Senators Joe Bolkcom, Janet Petersen, and Sarah Trone Garriot are three of the Iowa state senators proposing legislation to legalize cannabis for individuals ages 21 and older. The legislation would apply to possession, growth, cultivation, processing, manufacturing, packaging, transferal, consumption, retail sale, and purchase of cannabis and cannabis products.
Currently, the proposal is sitting in the Iowa Senate and House, where it needs to be passed before it can be brought to the vote of Iowans themselves. Although many state lawmakers continue to be strongly opposed, giving the vote to the public could mean the legalization of cannabis for Iowa. A statewide poll shows the majority of Iowa residents are in favor of legalizing recreational marijuana.
Attorney Jerry Foxhoven of Sellers, Foxhoven, Galenbeck & Nelson believes a federal approach to decriminalizing and legalizing cannabis might be the most effective and easiest way for states to reach a decision.
“A lot of people like to argue that marijuana is a gateway drug. First of all, I don’t subscribe to that,” Foxhoven says. “I do think that when you make it illegal, then people who have been using pot say ‘I may as well be using something else because it’s also legal, I’ve got nothing to lose’. I do know people that there are a number of people that use harder drugs because marijuana stays in your system for almost a month whereas harder drugs are out pretty quick. If you get pulled over or get tested, you’re done for.”
Even without legal protections, many continue to buy unregulated marijuana. “The problem right now, which legalizing weed could fix, is that when someone buys it they don’t know if it’s laced with something,” Foxhoven says. “If it was legal, it would be regulated and the amount would be regulated making it safer for people to use.”
Iowa legalized cannabis for medicinal use in 2017. However, many must drive hours to buy it as there are only five dispensaries spread across the whole state. The legalization of recreational marijuana would increase accessibility for all Iowans looking to improve their quality of life.
Dispensaries seek to provide individuals with quality cannabis that can provide relief, says MedPharm Iowa Dispensary manager Stephen Wilson. “Cannabis is widely renowned for its healing properties that typically what we see here in the state of Iowa being pain management,” Wilson says. “People get certified for it as well as other qualifiers like PTSD, cancer, Crohn’s and other debilitating medical conditions that cannabis has been shown to help treat and help manage symptoms significantly.”
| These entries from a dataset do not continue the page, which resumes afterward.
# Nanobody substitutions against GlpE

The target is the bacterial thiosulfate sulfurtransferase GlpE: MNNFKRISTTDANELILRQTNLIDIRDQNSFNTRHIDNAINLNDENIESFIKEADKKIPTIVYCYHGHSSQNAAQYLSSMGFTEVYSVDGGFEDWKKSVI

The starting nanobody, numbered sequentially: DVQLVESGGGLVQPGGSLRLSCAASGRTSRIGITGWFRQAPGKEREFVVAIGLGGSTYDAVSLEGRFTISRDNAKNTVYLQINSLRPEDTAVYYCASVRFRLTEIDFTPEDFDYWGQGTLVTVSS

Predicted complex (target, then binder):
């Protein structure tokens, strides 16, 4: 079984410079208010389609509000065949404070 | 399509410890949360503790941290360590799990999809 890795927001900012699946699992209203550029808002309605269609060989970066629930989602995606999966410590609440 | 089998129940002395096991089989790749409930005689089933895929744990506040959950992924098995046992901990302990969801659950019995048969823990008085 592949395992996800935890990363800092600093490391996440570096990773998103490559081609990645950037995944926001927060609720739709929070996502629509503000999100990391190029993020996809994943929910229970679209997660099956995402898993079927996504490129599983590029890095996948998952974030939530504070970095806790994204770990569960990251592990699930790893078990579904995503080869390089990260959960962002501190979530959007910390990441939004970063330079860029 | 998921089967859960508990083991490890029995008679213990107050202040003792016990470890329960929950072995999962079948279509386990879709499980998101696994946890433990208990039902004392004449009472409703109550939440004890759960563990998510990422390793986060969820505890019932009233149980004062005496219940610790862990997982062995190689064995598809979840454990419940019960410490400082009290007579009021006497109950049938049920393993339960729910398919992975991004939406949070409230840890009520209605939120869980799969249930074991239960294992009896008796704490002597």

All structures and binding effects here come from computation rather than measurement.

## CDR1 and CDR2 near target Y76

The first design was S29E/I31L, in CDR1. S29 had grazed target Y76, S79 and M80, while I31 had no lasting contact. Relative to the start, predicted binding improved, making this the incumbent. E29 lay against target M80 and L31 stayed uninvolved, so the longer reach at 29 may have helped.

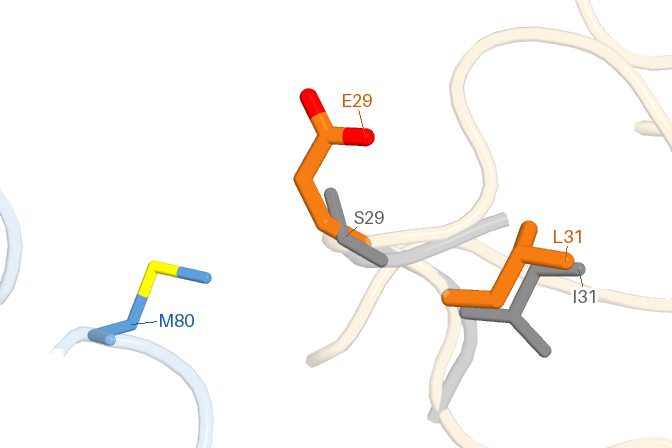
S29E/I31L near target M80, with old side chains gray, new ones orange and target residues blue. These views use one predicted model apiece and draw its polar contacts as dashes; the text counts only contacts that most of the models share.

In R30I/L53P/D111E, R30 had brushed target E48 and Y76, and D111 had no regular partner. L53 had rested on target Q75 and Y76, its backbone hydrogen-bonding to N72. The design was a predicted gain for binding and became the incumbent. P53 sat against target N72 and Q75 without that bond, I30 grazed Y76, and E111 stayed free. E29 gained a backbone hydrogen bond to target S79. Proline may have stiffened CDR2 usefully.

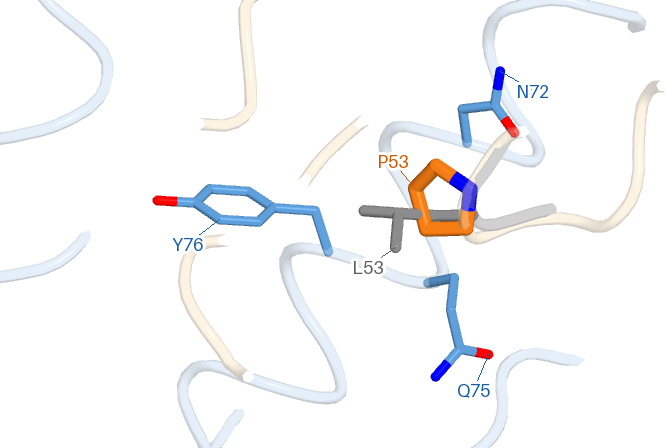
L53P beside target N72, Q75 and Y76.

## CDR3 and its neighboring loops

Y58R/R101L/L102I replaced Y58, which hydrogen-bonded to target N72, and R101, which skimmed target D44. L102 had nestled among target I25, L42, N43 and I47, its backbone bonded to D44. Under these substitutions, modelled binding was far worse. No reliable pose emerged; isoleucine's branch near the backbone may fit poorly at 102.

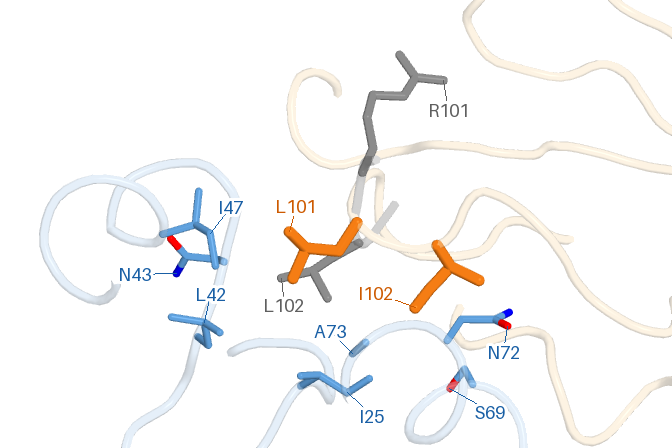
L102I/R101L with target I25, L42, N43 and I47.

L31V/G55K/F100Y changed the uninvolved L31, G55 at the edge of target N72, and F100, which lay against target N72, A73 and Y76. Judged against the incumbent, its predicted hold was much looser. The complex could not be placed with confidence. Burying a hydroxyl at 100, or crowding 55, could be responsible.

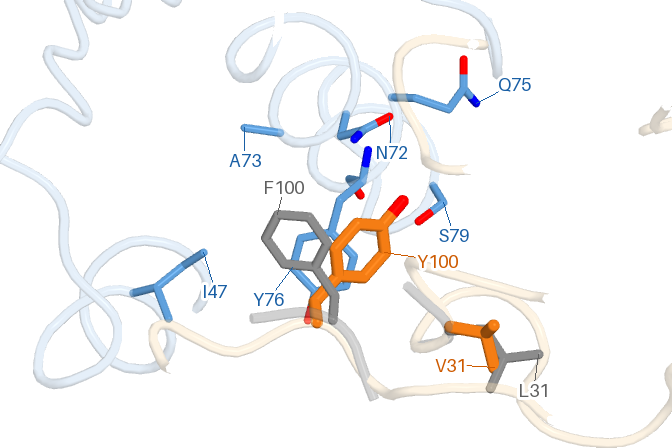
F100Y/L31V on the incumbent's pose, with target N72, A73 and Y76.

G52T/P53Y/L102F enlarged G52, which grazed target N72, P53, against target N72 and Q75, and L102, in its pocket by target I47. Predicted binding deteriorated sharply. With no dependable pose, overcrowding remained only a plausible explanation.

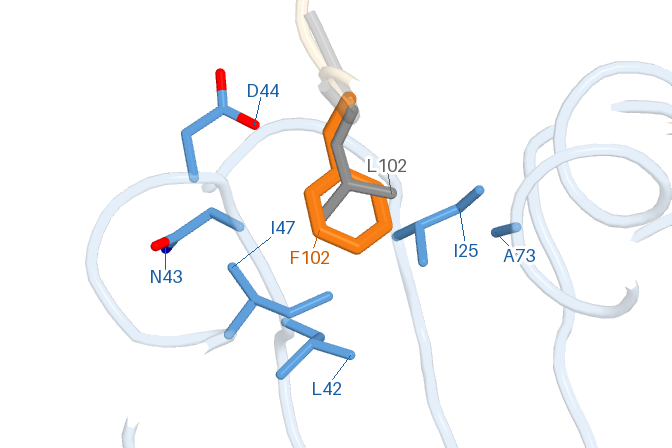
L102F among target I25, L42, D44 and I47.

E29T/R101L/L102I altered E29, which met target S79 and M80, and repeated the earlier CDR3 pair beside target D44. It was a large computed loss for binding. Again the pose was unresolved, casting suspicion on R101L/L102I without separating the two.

Legalizing recreational cannabis brings many new questions, such as how that legislation will affect the criminal records of individuals either currently or previously incarcerated for marijuana-related offenses.
In addition Iowa has one of the most severe first-offense penalties in the nation, according to a national ACLU study, a Black person in Iowa is 7.3 times more likely to be incarcerated than a white person, even though both use marijuana at the same rate. The majority of drug arrests in Iowa are marijuana possession at 55%. There are five Iowa counties in particular that have the exponentially highest racial disparity rate in the state of Iowa.
Decriminalization could help break down many barriers such as discriminatory enforcement and give previously charged individuals an opportunity to live a life without a record-holding them back. “In some states that have legalized it, they have made it retroactive. Some states that have legalized it have gone back and have cleared records,” Foxhoven says. “I don’t think it would happen right away, but…on a fairness level, it seems only right that you would go back and clean up those kinds of convictions after making it legal.”
On Jan. 1, 2020, Illinois became the eleventh state to legalize cannabis for both medical and recreational use. Iowa is not benefiting from the tax revenue and tax dollars that legalization could bring in, which could be used to improve the state of Iowa.
“We have an employment shortage. We have trouble getting people to come work here and to live here. Most Americans, majority Americans think it ought to be legal. Particularly young people think I should be able to use it,” Foxhoven says. “So when people are deciding where to live based on job offers and someone likes smoking weed over drinking alcohol, they can’t do it in Iowa but they can in Illinois, it’s not going to be a hard decision to make.”
Legalizing recreational cannabis could reduce caseloads for public defenders, vehicle searches and the number of individuals getting a record. In turn, legalization could help improve employment, the criminal system and the childcare system in Iowa. While Iowa continues to fail the drug test, other states like Illinois, continue to benefit from legalization.